Start of Block

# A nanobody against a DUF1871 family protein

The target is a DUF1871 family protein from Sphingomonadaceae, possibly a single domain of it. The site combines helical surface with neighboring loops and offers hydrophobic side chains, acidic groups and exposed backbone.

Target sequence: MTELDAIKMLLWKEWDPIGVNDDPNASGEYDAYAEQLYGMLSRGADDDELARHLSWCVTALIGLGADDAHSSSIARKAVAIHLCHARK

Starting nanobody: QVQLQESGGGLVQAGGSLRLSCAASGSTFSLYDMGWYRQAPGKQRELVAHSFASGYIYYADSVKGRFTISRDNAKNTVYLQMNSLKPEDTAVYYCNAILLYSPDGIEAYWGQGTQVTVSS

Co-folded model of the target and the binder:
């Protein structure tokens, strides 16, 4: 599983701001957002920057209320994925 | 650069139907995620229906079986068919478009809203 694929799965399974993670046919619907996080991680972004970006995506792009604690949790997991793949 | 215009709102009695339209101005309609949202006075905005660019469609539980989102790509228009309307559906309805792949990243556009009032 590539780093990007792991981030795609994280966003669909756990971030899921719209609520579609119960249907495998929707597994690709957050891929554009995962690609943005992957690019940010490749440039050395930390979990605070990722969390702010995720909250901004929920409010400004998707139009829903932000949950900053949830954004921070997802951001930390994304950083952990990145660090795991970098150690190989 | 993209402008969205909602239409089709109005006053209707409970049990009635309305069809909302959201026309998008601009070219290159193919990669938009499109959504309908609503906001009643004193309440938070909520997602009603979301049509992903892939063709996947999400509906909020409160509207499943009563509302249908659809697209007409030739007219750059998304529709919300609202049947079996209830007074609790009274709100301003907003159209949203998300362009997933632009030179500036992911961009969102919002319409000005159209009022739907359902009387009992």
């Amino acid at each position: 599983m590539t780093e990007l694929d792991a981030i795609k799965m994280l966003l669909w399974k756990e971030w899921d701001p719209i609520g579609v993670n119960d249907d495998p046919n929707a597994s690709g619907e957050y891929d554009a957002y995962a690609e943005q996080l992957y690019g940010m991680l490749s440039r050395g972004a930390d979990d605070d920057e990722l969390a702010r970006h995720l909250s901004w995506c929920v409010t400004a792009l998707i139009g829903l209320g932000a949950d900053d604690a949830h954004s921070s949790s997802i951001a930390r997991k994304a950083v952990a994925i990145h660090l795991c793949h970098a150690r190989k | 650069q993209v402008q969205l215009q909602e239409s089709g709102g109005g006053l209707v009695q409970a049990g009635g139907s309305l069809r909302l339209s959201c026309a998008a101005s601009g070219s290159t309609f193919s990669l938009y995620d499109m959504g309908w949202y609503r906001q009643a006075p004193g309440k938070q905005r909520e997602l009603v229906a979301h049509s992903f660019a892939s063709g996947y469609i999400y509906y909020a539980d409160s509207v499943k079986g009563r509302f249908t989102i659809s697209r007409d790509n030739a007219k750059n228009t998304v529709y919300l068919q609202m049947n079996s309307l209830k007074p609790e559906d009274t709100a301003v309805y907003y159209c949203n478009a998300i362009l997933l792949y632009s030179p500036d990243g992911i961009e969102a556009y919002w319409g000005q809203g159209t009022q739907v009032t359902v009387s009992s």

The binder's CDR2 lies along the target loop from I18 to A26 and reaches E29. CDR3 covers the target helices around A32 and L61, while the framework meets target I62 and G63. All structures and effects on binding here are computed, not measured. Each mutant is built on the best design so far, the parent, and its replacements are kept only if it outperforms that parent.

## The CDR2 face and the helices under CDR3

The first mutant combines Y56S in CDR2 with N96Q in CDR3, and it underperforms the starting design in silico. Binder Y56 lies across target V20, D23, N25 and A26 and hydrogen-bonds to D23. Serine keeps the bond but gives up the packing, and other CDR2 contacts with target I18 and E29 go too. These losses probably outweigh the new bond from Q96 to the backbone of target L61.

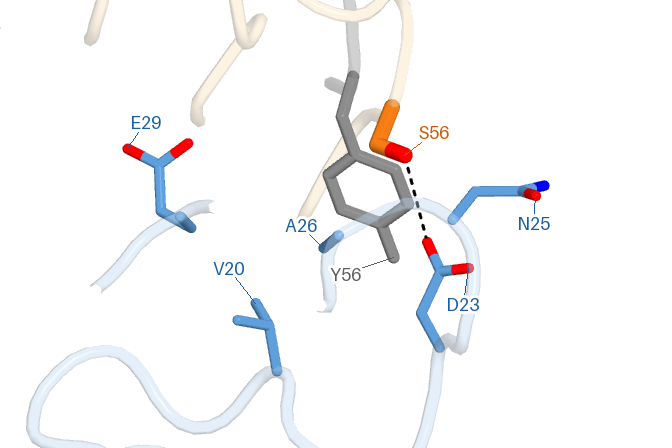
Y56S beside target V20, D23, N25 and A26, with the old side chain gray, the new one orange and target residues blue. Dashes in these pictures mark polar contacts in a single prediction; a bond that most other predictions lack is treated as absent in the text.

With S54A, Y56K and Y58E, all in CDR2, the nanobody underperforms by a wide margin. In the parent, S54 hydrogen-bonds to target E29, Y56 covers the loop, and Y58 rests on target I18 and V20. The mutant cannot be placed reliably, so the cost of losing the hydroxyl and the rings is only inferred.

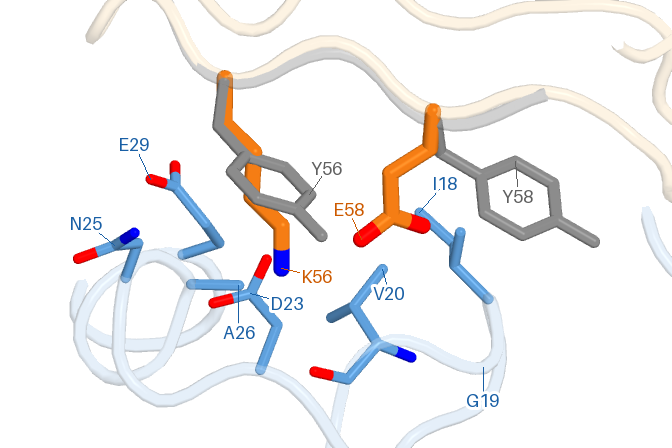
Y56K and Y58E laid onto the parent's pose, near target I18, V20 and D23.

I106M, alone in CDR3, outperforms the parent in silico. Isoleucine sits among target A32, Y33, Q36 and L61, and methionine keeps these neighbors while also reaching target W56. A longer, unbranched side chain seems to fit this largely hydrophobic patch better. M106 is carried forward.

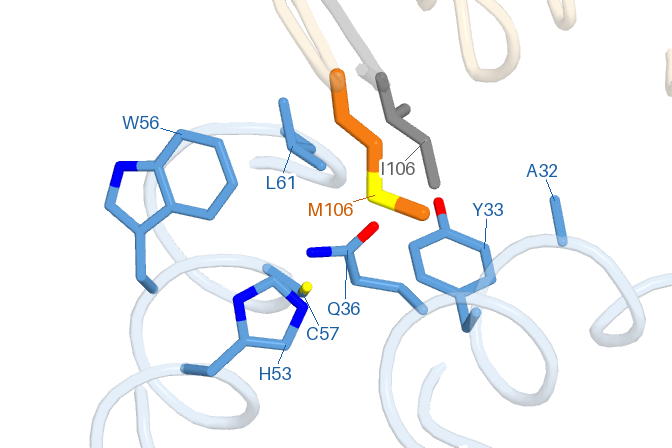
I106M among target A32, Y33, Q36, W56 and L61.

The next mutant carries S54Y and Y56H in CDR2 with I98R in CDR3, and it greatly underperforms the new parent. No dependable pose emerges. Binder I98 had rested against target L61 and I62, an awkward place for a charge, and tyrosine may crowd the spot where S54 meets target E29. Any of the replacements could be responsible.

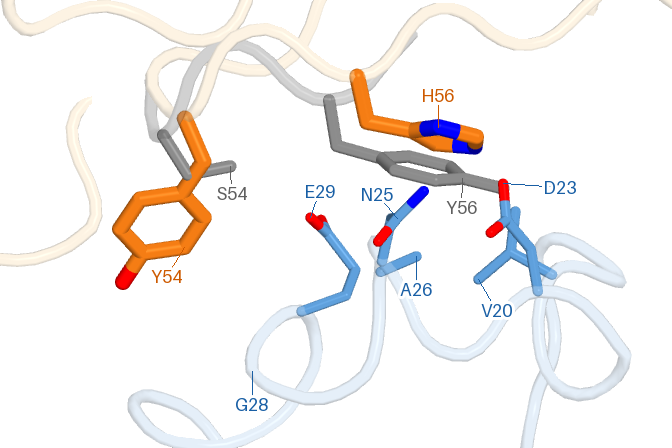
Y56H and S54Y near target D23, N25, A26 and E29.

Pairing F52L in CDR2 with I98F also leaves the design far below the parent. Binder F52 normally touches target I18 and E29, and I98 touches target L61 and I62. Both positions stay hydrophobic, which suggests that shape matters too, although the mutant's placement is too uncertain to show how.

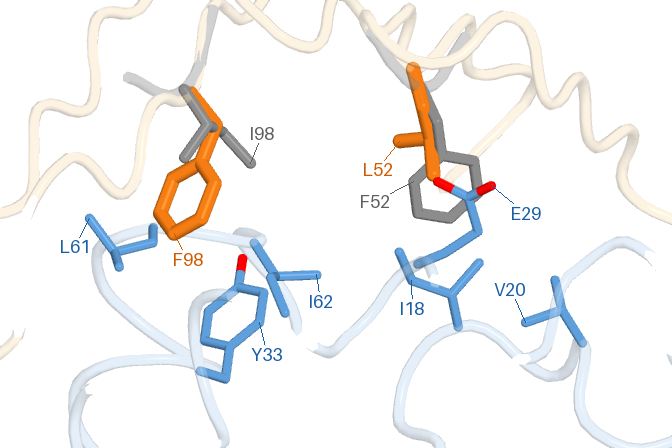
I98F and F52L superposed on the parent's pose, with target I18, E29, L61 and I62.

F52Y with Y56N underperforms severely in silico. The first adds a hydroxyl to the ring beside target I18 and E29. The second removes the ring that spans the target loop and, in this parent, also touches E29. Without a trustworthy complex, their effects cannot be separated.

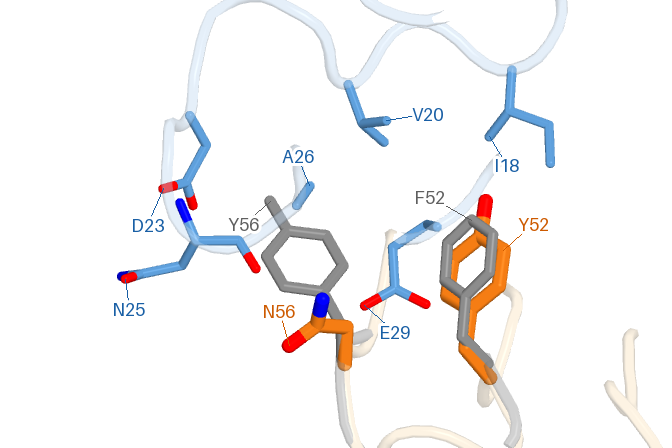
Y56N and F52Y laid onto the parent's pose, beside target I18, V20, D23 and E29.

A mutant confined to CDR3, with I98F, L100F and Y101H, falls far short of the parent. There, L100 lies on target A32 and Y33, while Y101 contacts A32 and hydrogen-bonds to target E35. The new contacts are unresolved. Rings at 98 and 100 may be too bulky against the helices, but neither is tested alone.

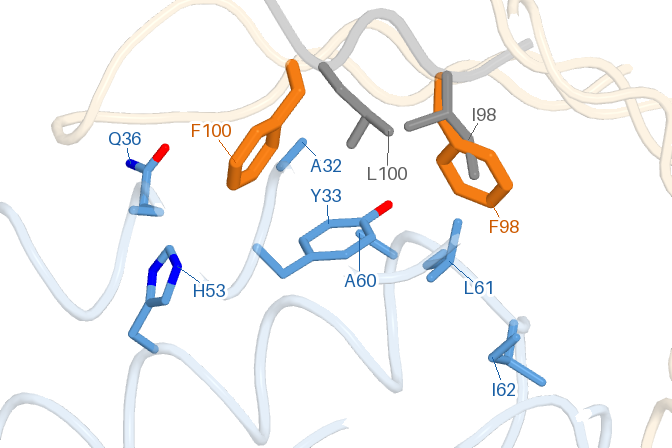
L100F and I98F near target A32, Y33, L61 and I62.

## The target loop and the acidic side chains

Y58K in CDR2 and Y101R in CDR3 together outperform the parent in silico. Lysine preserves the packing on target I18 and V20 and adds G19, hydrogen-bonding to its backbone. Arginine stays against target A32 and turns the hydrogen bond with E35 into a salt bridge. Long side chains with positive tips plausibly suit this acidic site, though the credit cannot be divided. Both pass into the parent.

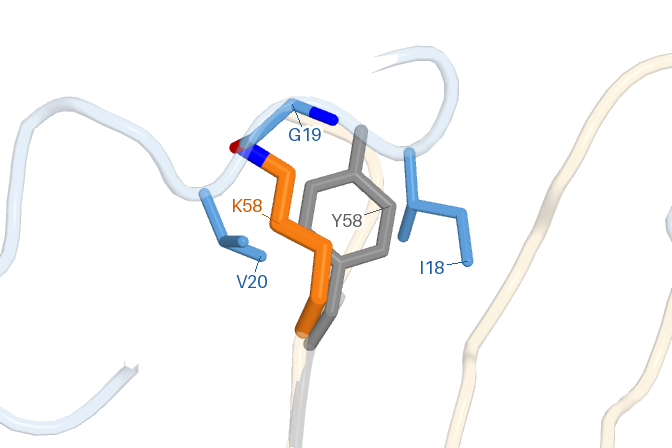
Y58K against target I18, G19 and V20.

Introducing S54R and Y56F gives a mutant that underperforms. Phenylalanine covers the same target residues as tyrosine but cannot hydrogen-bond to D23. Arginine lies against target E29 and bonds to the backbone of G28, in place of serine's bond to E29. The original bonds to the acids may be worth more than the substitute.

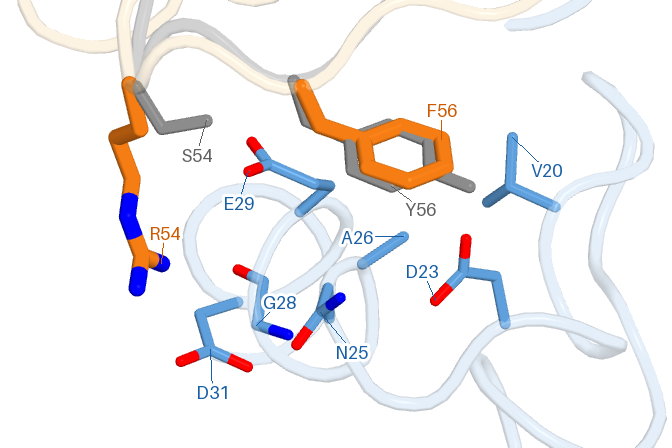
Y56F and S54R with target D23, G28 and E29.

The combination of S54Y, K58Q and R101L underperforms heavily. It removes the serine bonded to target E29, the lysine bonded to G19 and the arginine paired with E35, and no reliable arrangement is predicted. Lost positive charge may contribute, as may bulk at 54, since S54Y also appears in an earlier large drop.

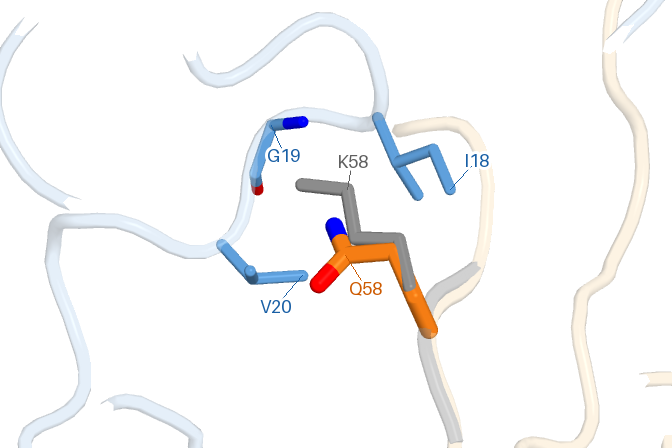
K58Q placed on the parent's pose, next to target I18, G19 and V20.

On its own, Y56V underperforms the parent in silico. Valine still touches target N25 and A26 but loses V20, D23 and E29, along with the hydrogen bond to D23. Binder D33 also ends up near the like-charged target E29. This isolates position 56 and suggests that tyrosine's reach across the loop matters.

End of Block

## Task details
Return every line of the listing above that contains "family".

## Written response
# A nanobody against a DUF1871 family protein
The target is a DUF1871 family protein from Sphingomonadaceae, possibly a single domain of it. The site combines helical surface with neighboring loops and offers hydrophobic side chains, acidic groups and exposed backbone.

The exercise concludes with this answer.